「あ…」
身体から力が抜ける。
─思い出した。ここは、甘い虚構の世界。
そうだ、お父さんはどこにもいない。ここにいるのは作り出された偽物の虚像。
偽物に縋ろうと差し向けてどうするつもりだったかはわからないが、きっと師匠が来てくれなかったら私は今頃─ぞっとして寒気が肌を覆った。
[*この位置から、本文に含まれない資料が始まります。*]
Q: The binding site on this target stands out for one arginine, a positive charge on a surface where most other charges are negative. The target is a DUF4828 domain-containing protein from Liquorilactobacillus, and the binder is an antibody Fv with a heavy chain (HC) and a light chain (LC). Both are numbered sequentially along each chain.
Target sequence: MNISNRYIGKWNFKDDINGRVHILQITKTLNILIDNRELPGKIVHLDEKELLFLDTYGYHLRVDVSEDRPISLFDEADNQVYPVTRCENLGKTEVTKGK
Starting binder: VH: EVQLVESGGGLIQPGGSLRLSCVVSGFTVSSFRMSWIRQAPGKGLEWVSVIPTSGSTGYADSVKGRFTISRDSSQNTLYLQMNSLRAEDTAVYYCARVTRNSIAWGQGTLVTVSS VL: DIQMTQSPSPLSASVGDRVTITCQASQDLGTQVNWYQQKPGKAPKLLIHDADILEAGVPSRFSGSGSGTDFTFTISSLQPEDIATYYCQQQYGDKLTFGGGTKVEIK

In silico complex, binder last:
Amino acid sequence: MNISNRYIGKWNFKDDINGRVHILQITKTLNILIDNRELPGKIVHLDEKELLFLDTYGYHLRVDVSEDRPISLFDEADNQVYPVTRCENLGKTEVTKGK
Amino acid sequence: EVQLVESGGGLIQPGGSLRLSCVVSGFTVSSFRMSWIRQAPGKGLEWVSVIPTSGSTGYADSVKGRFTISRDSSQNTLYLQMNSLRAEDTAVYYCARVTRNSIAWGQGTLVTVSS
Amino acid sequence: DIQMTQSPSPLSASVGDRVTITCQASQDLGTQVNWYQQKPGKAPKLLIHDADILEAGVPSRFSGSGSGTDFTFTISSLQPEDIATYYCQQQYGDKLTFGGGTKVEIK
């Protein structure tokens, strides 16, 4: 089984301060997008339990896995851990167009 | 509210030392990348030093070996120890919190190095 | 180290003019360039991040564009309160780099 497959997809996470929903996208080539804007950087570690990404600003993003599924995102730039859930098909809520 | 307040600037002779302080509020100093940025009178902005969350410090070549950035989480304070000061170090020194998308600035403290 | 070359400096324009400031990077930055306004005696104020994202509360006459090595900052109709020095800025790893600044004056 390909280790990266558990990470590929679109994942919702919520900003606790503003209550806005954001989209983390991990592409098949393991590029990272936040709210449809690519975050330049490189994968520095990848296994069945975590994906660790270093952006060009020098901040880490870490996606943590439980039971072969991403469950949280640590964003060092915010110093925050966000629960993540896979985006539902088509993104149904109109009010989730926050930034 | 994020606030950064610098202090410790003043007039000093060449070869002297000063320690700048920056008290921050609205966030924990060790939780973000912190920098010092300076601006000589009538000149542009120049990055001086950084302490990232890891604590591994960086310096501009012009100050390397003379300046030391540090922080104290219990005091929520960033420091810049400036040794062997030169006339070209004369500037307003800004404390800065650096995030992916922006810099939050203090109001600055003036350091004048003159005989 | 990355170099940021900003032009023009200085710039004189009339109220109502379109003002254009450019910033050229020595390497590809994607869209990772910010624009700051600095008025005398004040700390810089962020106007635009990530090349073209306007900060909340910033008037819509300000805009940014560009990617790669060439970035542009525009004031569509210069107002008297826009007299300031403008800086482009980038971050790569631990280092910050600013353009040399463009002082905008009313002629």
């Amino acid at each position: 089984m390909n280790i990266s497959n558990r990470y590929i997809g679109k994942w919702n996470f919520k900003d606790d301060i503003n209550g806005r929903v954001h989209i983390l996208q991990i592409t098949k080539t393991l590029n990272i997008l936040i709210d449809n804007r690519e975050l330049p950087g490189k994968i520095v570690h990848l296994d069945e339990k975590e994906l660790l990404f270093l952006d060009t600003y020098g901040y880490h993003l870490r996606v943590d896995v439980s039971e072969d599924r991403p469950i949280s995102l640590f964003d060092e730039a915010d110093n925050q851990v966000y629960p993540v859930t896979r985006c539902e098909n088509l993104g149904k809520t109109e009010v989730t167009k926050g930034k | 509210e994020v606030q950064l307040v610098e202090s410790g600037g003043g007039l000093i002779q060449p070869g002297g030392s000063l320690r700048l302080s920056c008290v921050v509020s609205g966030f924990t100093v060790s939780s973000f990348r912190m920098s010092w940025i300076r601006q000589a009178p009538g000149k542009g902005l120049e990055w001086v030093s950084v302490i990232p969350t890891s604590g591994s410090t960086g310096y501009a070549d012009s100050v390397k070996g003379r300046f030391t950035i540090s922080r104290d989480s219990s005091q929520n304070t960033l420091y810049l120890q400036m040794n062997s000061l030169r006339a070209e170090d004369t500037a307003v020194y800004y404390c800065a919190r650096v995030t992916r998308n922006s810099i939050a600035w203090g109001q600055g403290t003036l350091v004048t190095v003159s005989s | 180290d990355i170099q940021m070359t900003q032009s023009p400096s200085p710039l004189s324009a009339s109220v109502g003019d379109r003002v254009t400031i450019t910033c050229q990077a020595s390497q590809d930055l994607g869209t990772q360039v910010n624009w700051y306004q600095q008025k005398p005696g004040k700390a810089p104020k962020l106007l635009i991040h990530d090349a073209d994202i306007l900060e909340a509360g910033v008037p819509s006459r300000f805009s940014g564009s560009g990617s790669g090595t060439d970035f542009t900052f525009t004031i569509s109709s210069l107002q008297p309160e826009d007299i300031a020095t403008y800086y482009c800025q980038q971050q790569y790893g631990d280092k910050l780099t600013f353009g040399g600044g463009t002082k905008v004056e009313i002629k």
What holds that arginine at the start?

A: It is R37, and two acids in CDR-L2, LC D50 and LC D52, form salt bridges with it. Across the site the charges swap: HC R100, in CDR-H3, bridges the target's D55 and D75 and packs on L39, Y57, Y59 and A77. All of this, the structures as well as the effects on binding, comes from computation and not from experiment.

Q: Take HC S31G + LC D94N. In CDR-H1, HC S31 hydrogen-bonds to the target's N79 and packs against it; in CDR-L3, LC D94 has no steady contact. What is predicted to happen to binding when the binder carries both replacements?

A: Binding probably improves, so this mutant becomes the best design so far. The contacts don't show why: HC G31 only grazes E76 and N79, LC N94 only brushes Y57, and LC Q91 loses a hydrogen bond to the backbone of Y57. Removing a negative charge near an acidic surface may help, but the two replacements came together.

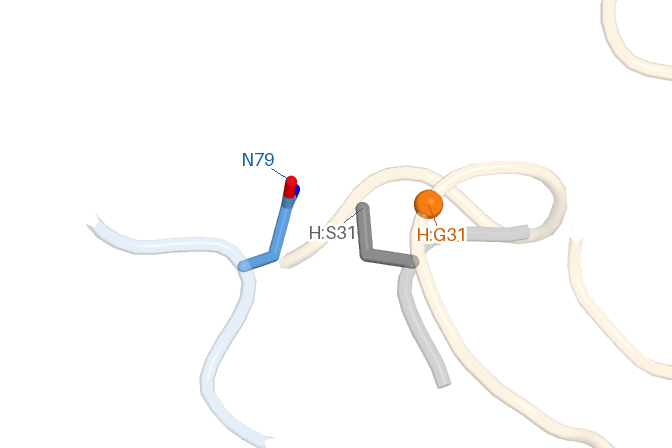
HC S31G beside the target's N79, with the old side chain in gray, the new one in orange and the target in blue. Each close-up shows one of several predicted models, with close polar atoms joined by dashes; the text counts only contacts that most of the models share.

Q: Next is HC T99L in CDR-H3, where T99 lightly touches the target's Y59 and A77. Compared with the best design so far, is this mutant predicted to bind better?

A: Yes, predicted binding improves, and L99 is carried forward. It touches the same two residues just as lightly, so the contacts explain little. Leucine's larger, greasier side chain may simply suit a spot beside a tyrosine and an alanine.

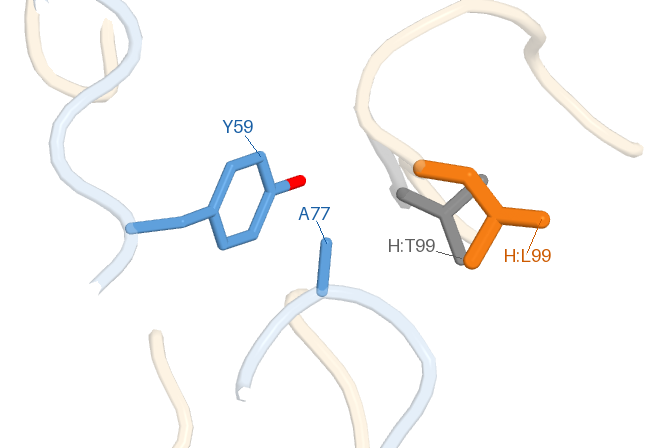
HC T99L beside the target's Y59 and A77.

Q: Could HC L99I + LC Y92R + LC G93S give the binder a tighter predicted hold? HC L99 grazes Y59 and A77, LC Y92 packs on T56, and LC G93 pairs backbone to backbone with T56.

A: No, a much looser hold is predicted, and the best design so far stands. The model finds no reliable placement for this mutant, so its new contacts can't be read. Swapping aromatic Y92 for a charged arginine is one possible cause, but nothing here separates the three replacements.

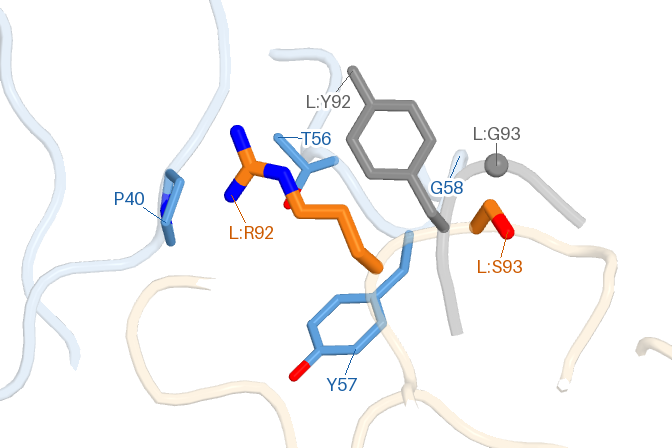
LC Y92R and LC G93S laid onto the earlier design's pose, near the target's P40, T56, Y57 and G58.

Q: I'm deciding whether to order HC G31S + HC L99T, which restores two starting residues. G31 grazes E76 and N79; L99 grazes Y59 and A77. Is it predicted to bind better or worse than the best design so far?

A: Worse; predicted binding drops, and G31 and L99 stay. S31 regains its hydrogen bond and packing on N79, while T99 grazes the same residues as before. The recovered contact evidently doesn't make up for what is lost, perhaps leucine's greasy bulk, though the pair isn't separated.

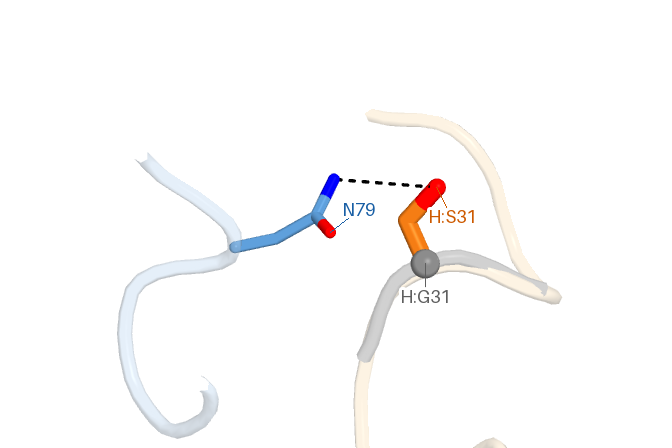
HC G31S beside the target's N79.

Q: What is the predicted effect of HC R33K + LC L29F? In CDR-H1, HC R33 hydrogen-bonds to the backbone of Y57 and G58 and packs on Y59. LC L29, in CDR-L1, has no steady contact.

なおもお腹を押さえて蹲る父。浅い息で何かをとぎれとぎれに呟いている。
師匠はそれを一瞥し、鼻を鳴らした。
「闖入者(ちんにゅうしゃ)が来たことでまやかしの世界が綻んだか。杏子、帰るぞ。早くここを出る」
「う、…ん」
踵を返す師匠にたくさん聞きたいことがあった。けれど体は鉛のように重く口もうまく動かない。
「いいのかい、杏子…」
笑う低い声に情けない声が漏れた。怯えて振り返る。
父…否、父だったものはゆらりと傾ぎ、私を嘲るよう笑った。
「元の世界はつらくて苦しいだろう? 妖に支配され怯えて過ごす日常はどうだい? 今まで何不自由なく、何にも脅かされず平穏に生きてきたおまえには応えたろう」
声は続ける。
「巫女の使命も何かも捨て置いて、ここにずっとおいで。お父さんが守ってあげるから。いつまでもいつまでも、いつまでもいつまでもいつまでも!」
吐き捨てるとお父さんは息を切らしながら私たちと距離を詰める。
父の姿形をしているのに、さっきまであんなに慈しむ笑顔を浮かべていたのに─
今はその影すら窺えない。
師匠に降ろされ、離れろと言われたが首を振った。離れたら師匠はお父さんを…殺すはずだ。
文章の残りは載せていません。